Managing Treatment and Common Side Effects
While HER2-targeted therapies are effective, they are associated with a range of potential side effects that vary depending on the specific medication and patient responses. Common side effects across the different classes of drugs often include fatigue, diarrhea, nausea, and skin rashes. These effects are manageable with supportive care and close communication with the healthcare team.

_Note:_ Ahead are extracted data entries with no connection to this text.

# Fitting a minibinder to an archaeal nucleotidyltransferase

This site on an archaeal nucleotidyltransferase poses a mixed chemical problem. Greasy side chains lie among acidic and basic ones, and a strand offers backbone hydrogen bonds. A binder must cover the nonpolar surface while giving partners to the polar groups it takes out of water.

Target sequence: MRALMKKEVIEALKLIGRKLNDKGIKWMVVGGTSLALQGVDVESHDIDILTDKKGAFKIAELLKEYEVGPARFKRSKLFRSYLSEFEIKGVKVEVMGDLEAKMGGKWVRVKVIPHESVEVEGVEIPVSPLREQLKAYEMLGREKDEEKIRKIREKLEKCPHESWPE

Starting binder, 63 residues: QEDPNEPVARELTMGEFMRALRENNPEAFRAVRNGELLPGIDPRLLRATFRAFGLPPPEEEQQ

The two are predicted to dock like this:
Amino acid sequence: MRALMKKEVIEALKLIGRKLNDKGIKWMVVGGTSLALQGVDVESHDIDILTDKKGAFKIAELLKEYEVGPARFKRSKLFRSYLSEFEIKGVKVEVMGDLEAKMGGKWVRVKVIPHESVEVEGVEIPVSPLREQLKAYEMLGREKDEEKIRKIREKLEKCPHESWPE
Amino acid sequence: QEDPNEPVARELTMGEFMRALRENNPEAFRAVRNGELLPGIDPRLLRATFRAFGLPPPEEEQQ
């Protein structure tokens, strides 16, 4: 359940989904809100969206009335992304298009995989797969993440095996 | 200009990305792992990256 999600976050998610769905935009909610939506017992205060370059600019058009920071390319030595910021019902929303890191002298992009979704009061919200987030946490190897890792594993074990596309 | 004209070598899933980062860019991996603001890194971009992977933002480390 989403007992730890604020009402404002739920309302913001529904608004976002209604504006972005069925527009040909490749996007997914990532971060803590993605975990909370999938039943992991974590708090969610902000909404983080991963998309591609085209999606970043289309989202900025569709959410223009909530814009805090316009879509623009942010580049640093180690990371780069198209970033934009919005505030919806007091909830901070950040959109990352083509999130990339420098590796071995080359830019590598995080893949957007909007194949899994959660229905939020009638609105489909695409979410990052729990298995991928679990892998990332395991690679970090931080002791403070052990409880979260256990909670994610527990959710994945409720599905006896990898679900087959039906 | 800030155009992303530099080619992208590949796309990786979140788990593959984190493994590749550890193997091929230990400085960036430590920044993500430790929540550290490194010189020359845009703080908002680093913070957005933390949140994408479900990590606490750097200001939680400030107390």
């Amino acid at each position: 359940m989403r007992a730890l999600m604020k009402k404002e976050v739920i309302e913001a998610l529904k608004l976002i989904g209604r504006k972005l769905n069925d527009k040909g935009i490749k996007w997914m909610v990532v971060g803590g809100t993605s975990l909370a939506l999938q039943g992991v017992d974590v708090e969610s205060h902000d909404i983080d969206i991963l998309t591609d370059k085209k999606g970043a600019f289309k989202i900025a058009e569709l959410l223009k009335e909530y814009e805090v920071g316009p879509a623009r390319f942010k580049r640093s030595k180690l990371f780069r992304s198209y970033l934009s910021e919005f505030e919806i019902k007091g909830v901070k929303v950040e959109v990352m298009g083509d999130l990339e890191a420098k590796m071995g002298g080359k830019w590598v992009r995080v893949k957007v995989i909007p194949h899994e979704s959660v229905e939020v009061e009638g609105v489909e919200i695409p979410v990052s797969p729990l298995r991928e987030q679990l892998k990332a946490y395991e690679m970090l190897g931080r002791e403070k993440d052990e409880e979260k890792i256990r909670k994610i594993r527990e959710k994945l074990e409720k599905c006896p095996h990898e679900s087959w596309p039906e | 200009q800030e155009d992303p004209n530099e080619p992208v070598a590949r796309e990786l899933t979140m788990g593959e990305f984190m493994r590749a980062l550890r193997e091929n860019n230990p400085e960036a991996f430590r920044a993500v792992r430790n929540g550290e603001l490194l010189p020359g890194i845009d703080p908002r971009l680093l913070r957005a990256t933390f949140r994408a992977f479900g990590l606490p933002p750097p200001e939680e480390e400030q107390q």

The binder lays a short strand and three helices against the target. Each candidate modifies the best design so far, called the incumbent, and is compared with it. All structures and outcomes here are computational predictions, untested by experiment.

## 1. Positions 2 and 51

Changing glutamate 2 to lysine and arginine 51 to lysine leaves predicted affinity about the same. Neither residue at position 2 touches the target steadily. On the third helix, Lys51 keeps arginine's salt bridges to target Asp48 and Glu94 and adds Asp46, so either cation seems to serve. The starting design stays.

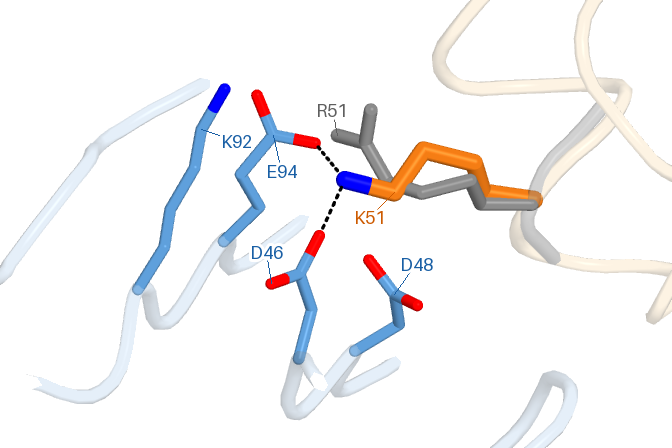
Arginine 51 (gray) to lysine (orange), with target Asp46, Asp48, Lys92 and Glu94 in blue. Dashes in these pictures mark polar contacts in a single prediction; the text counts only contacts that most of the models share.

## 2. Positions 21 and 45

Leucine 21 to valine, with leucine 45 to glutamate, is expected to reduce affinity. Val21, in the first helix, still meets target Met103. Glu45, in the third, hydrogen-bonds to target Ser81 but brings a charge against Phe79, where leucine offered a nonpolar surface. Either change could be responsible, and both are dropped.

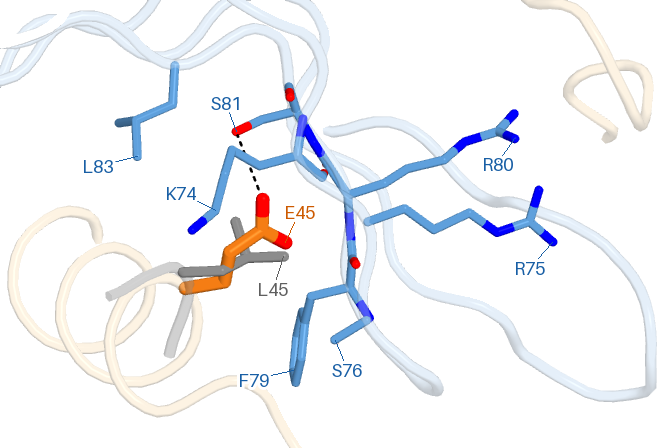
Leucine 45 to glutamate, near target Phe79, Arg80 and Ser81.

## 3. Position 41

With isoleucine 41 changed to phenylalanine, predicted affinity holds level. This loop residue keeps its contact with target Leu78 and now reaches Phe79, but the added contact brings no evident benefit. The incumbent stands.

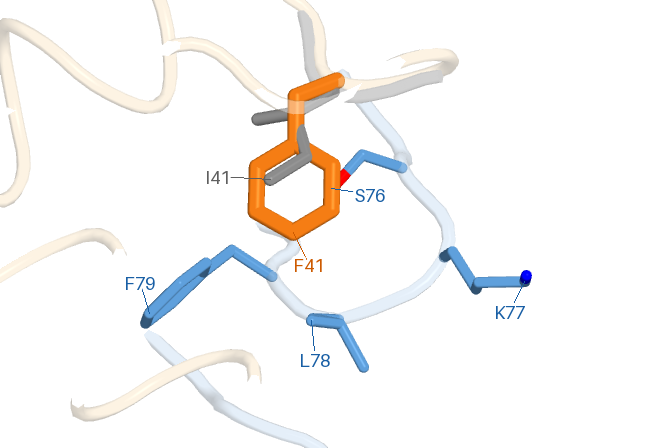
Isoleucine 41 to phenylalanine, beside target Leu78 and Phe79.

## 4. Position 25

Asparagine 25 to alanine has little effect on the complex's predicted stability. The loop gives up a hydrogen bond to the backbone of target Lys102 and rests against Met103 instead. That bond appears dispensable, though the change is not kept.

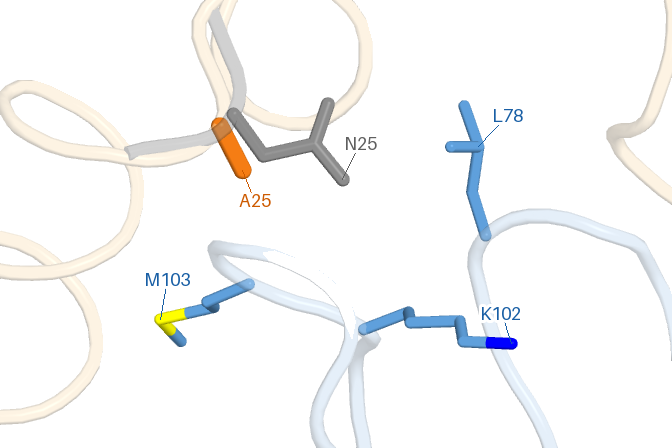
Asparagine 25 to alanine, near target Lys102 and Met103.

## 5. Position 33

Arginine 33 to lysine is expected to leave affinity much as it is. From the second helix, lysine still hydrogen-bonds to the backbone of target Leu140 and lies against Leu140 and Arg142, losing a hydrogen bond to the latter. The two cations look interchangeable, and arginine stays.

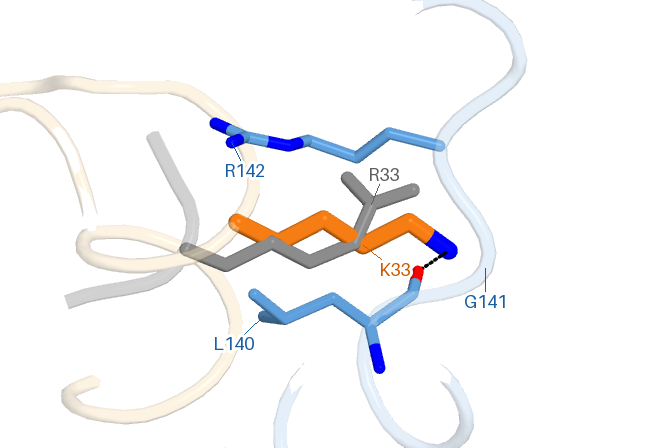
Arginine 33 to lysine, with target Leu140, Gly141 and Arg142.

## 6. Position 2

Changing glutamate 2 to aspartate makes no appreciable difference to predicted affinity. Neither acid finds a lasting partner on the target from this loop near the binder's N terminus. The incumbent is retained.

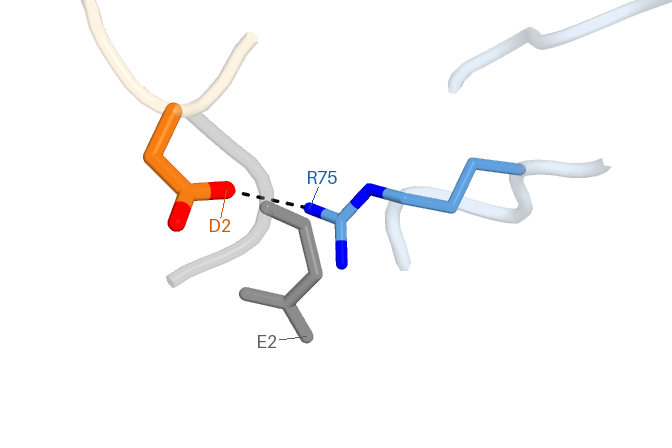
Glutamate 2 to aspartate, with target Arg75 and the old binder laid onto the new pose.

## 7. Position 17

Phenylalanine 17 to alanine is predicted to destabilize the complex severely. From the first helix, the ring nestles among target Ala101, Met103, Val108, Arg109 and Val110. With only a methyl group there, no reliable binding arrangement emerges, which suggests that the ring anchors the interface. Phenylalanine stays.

A concern with some HER2-targeted therapies, particularly monoclonal antibodies and ADCs, is the potential for cardiotoxicity, or damage to the heart muscle. The HER2 protein, while overexpressed in cancer cells, is also present on heart cells where it plays a role in normal cardiac function. Blocking this protein can sometimes lead to a weakening of the heart muscle, reducing its ability to pump blood effectively.
Other specific side effects are linked to particular agents. For instance, some ADCs can be associated with liver problems or lung conditions like interstitial lung disease. Tyrosine kinase inhibitors are frequently associated with severe diarrhea, which requires proactive management to prevent dehydration and other complications. These distinct side-effect profiles necessitate careful selection of therapy based on a patient’s overall health.
Given these potential effects, regular monitoring is a standard part of the treatment protocol. For patients on drugs with known cardiac risks, such as Trastuzumab, healthcare teams will perform routine heart function tests. These tests, which may include an echocardiogram or a MUGA scan, are conducted before treatment begins and at regular intervals to detect any changes in heart function early.
Successfully navigating treatment involves a partnership between the patient and their medical team. Openly discussing any new or worsening side effects allows for prompt intervention, such as adjusting medication dosages or prescribing supportive medications. Patient support systems, including family, friends, and advocacy groups, can also provide emotional and practical assistance.